» **What the exercise asks**
Identify each line in the records below that contains the word "User", and copy it.

» **Data entries**
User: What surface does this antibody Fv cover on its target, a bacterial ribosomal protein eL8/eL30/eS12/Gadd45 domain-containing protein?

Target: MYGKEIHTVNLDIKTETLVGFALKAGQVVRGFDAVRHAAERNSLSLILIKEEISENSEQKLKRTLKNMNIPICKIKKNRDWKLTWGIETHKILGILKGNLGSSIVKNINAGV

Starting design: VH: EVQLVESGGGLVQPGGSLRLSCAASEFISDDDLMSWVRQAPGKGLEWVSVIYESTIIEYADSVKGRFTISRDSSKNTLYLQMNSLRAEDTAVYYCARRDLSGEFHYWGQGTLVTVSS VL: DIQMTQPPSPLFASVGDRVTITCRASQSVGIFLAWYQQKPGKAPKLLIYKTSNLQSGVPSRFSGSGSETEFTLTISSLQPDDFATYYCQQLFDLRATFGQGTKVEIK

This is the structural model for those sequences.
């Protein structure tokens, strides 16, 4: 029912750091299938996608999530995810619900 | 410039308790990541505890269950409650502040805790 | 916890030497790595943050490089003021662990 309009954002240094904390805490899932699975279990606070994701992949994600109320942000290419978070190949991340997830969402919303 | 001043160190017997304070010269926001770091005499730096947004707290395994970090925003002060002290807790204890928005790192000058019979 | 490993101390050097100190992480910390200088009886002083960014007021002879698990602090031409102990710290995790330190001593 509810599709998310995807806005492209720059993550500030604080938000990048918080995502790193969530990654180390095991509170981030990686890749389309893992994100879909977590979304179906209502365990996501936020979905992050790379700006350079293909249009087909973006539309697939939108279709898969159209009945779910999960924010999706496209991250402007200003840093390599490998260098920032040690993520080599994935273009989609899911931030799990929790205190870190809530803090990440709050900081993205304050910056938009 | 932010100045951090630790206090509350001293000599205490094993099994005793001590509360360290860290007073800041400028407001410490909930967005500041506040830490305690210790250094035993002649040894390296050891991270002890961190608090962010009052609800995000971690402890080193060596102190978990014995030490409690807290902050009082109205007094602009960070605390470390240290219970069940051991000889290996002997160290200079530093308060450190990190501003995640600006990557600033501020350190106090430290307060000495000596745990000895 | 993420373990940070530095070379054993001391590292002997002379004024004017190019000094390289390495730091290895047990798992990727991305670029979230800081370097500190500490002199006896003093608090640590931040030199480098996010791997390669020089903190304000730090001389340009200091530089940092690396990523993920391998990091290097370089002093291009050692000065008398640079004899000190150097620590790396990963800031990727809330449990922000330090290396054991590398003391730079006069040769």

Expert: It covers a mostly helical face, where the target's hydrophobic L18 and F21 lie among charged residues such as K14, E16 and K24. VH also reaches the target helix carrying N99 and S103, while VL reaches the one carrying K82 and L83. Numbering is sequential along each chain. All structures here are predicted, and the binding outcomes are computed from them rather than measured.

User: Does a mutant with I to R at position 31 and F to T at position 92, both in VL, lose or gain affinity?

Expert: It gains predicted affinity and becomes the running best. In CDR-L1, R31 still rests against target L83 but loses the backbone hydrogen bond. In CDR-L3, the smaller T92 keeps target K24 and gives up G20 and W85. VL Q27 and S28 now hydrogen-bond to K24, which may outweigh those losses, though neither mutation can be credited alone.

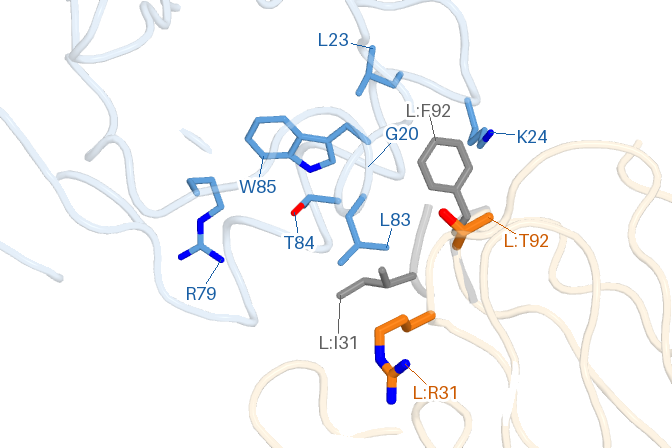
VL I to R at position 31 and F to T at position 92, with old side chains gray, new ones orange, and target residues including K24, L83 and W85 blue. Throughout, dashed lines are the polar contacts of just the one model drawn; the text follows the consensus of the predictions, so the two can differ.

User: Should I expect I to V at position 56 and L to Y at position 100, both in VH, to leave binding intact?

» **Solution for this exercise**
User: What surface does this antibody Fv cover on its target, a bacterial ribosomal protein eL8/eL30/eS12/Gadd45 domain-containing protein?
User: Does a mutant with I to R at position 31 and F to T at position 92, both in VL, lose or gain affinity?
User: Should I expect I to V at position 56 and L to Y at position 100, both in VH, to leave binding intact?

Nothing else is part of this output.